While Nasdaq 100 futures gained, the broader market saw mixed performance. S&P 500 futures also traded higher, indicating some optimism in the market, but Dow futures were little changed, reflecting a more cautious outlook. The previous week saw the major US stock indices pull back from their all-time highs as the post-election rally lost momentum. The Dow Jones dropped 1.24%, the S&P 500 fell 2.08%, and the Nasdaq Composite declined by 3.15%. The retreat came after Federal Reserve Chair Jerome Powell signaled that the central bank is in no hurry to cut interest rates, citing the strength of the economy, a resilient labor market, and ongoing inflationary pressures. In response, investors adjusted their expectations, reducing the number of rate cuts anticipated for 2024.

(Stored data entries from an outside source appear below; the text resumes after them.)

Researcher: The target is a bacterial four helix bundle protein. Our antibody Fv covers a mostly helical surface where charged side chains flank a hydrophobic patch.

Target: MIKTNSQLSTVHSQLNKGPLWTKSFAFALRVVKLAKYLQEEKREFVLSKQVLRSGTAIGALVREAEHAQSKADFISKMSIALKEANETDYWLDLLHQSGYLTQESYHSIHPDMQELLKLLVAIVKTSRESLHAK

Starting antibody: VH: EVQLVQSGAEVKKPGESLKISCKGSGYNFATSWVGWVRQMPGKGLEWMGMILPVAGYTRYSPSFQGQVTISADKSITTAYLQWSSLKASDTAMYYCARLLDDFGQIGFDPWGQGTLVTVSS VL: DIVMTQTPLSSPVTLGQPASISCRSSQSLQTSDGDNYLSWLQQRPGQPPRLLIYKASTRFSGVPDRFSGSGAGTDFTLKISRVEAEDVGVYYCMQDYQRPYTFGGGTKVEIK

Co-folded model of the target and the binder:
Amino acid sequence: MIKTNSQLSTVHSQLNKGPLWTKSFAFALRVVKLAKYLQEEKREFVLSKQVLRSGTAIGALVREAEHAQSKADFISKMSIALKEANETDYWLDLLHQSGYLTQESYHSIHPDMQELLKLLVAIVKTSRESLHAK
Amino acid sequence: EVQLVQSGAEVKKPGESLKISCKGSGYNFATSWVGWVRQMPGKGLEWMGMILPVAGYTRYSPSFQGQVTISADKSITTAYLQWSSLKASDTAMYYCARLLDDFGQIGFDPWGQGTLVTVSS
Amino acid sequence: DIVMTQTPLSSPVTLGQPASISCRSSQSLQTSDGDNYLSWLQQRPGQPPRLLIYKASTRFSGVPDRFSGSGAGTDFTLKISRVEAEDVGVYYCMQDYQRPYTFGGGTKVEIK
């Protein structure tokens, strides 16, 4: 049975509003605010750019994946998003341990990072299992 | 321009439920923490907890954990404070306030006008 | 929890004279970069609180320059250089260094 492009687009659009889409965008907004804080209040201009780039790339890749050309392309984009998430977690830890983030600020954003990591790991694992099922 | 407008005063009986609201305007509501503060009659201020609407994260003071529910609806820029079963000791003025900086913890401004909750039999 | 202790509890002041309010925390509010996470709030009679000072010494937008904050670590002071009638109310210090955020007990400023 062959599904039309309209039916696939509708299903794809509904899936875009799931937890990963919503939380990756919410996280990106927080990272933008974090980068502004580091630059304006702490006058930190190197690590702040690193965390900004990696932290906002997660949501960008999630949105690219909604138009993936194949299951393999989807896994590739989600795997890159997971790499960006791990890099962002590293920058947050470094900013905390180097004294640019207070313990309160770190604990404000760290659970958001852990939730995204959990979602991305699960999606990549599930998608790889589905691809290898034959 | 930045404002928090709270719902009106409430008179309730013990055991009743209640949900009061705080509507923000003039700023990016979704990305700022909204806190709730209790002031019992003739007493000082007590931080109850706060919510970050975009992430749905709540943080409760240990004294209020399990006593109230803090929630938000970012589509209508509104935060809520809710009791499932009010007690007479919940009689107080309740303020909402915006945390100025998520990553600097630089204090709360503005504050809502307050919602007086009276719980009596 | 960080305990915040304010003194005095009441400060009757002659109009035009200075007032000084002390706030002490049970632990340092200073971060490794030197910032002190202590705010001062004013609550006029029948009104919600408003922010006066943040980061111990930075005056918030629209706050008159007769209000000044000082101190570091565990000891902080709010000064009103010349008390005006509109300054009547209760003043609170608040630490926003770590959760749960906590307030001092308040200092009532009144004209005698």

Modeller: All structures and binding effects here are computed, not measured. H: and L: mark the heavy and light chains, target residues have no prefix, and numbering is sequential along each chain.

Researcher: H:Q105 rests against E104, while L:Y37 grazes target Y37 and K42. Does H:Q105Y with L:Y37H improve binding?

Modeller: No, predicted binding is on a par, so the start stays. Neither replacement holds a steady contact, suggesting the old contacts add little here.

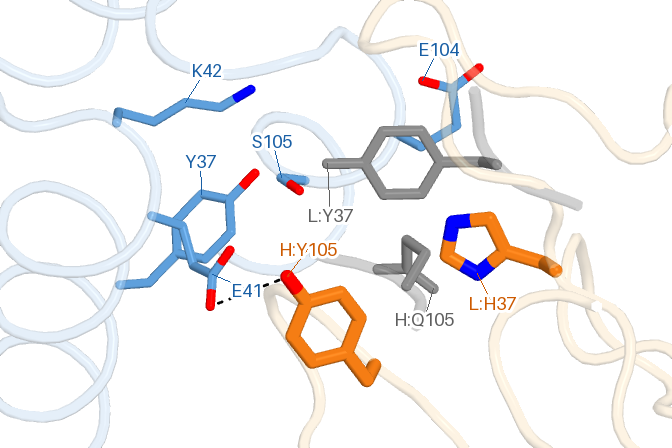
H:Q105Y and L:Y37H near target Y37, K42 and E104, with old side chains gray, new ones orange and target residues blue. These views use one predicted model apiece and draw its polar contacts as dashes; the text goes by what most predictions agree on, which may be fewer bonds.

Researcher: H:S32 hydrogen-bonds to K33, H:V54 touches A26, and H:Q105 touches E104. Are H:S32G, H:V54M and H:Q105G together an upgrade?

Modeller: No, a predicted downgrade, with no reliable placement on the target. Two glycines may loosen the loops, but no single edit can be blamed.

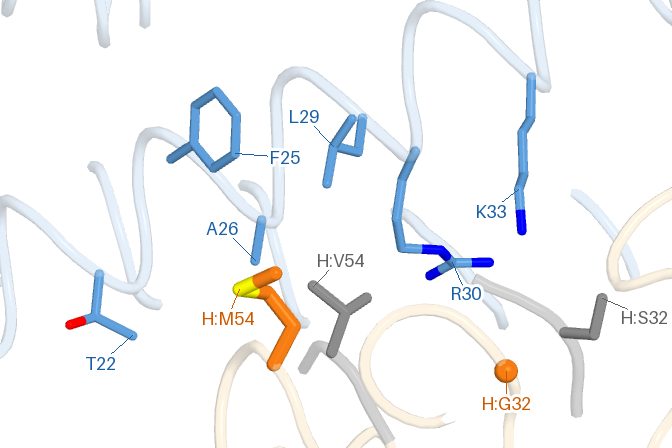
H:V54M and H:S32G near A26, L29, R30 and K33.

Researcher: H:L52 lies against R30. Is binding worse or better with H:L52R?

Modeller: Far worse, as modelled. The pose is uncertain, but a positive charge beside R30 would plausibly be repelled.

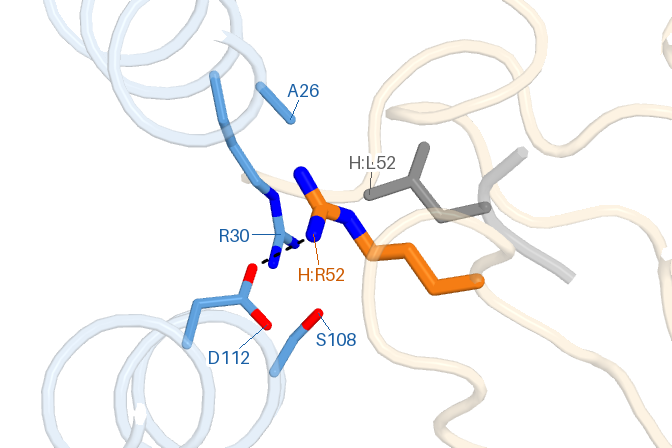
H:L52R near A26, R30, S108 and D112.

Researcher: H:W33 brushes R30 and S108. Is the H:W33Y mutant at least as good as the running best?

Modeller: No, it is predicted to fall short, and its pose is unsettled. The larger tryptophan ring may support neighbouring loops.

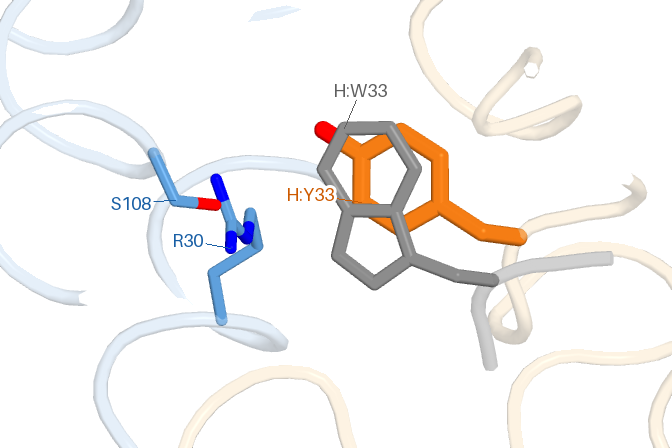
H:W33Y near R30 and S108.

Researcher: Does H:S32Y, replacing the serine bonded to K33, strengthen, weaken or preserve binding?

Meanwhile, the dollar index held steady around 106.6 on Monday, remaining near its highest levels in two years. This strength was driven by expectations of fewer Federal Reserve interest rate cuts and continued optimism about the US economy’s outperformance, particularly under a potential Trump presidency. Powell’s comments last week, emphasizing no immediate plans for rate cuts, along with stronger-than-expected reports on retail sales and inflation, reinforced the market's hawkish outlook for the Fed's policy.
Although markets are still pricing in a quarter-point rate cut in December, expectations for further reductions in rates through late 2024 have been scaled back. The market now anticipates just 77 basis points in rate cuts by the end of next year, down from over 100 basis points just a few weeks ago.
In the Treasury market, the 10-year US Treasury yield held steady at 4.44%, staying near a five-month high. This reflects market expectations for fewer interest rate cuts and growing optimism about US economic performance.
Investors are also watching developments around Donald Trump’s potential pick for Treasury Secretary, with Howard Lutnick, CEO of Cantor Fitzgerald, and investor Scott Bessent emerging as leading candidates for the role. Any updates on this front could add to the ongoing volatility in the market as traders try to gauge the future direction of US fiscal and economic policy.
As the week progresses, market participants will closely monitor these earnings reports, along with any updates on the Fed's stance and economic data, to assess how they might influence the broader market outlook.